[UFO Chicago] Hydrogen gas?
Williamson, Brad
Brad.Williamson at uop.com
Tue Jun 14 15:43:27 CDT 2005
Electrolysis of water would certainly work as well, and is easy to do
unless you plan on recompressing it. If you plan on filling a (small)
"hot air balloon" type of thing, it would be fairly simple to do. I have
not done the math to see how much H2 gas you would need for 30 pounds of
lift, but I would start here:
http://www.chem.uiuc.edu/clcwebsite/elec.html
Generally, one electrode bubbles H2, and the other bubbles O2, you need
a contraption to capture the H2 bubbles on their way out of the water,
so an inverted container over the H2 side electrode should suffice. How
much voltage? How to get it? Will it explode? These are questions left
to the character wanting to levitate things with Hydrogen ;-)

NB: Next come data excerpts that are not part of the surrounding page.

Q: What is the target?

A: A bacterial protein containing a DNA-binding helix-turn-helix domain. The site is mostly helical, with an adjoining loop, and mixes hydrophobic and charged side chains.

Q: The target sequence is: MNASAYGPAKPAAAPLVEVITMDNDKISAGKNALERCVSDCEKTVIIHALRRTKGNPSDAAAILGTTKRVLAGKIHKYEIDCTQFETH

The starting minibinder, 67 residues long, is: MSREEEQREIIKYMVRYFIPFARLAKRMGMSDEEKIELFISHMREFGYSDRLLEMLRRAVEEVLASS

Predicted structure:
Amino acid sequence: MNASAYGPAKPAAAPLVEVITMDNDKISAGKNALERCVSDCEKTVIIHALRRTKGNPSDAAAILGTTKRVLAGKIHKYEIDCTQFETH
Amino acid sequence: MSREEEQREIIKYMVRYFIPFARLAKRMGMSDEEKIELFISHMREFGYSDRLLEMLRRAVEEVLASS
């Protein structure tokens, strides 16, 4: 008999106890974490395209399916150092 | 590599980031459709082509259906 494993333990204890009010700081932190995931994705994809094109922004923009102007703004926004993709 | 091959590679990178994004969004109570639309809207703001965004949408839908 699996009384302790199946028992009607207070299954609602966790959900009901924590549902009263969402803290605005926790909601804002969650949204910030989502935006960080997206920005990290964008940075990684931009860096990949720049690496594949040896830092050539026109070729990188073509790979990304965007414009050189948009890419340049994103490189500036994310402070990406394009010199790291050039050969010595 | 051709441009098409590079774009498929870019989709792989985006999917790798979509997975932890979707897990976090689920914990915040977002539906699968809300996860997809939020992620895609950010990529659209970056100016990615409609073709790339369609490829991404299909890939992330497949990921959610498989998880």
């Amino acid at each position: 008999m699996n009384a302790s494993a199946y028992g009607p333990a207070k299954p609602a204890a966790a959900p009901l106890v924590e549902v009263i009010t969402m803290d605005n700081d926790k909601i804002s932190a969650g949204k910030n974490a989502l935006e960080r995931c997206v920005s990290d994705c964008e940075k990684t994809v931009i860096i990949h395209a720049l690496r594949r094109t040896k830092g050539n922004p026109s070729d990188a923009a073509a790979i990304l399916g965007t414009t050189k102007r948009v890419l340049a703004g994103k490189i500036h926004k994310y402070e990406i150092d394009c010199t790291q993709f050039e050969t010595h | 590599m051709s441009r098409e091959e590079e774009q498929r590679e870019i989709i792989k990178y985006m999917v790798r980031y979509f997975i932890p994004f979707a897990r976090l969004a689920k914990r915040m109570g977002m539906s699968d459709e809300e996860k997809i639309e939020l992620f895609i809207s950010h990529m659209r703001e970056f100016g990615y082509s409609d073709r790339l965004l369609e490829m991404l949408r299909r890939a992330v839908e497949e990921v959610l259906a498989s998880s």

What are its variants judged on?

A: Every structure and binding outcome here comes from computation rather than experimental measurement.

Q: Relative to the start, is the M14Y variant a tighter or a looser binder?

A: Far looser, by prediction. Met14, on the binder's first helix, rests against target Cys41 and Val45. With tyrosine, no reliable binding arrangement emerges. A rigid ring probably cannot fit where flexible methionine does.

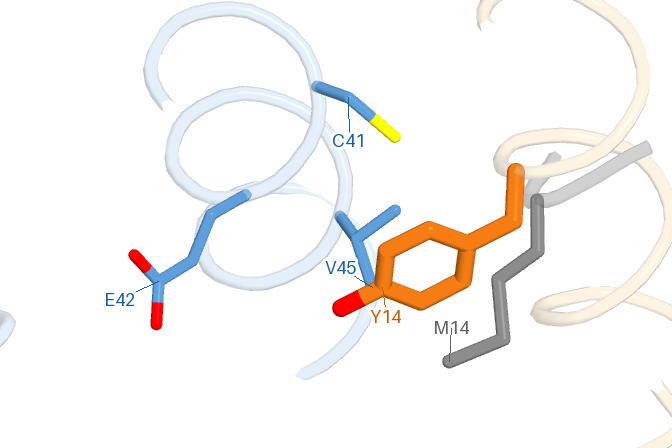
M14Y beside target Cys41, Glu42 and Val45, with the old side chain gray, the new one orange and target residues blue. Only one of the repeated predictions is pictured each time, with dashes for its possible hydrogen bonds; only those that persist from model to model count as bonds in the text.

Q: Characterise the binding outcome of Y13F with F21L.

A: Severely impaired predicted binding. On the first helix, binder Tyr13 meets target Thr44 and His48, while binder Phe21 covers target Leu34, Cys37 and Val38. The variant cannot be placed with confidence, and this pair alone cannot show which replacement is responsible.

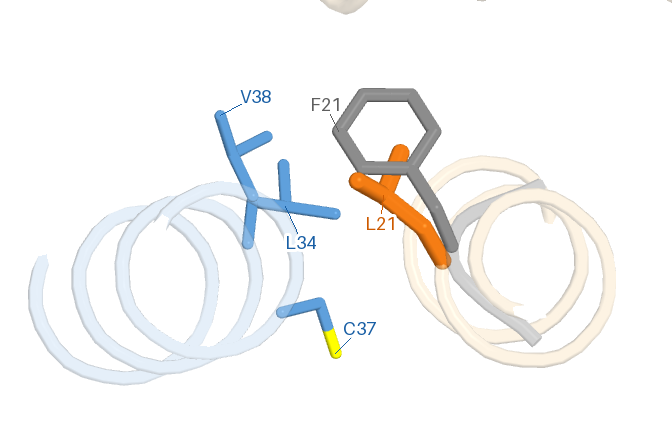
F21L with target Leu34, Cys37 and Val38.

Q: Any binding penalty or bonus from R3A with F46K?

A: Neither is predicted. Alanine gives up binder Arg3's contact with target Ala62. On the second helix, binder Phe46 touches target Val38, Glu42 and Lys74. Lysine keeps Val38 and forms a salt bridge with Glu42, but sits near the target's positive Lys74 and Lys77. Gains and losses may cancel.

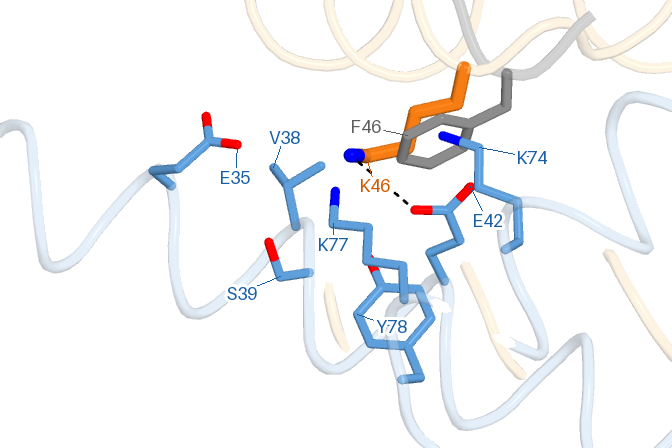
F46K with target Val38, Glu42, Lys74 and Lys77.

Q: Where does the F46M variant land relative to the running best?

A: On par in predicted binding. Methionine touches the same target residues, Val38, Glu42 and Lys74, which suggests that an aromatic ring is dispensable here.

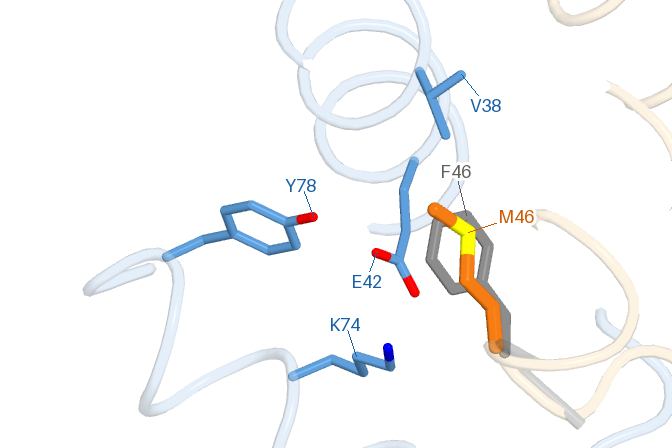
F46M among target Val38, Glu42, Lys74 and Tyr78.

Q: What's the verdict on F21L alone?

I would use distilled water, less of a short-circuit effect...
Science class was fun! (Booom!)
Brad
-----Original Message-----
From: ufo-bounces at ufo.chicago.il.us
[mailto:ufo-bounces at ufo.chicago.il.us] On Behalf Of Neil R. Ormos
Sent: Tuesday, June 14, 2005 2:44 PM
To: Jordan Bettis
Cc: ufo at ufo.chicago.il.us
Subject: Re: [UFO Chicago] Hydrogen gas?
On Tue, 14 Jun 2005, Jordan Bettis wrote:
> I got a good (bad?) idea to build something that could use hydrogen
> gas as a levitant. My question is, is it easily obtainable and cheap?
> Where would I go to get it? I shouldn't need large quantities (enough
> to lift 30 pounds or so).
I believe the easiest source for Hydrogen is a welding supply, but I
don't know whether the Hydrogen you get there is adulterated with some
denser gas that would render it useless for lifting. You might also try
one of the industrial gas suppliers: Airco, Praxair, etc.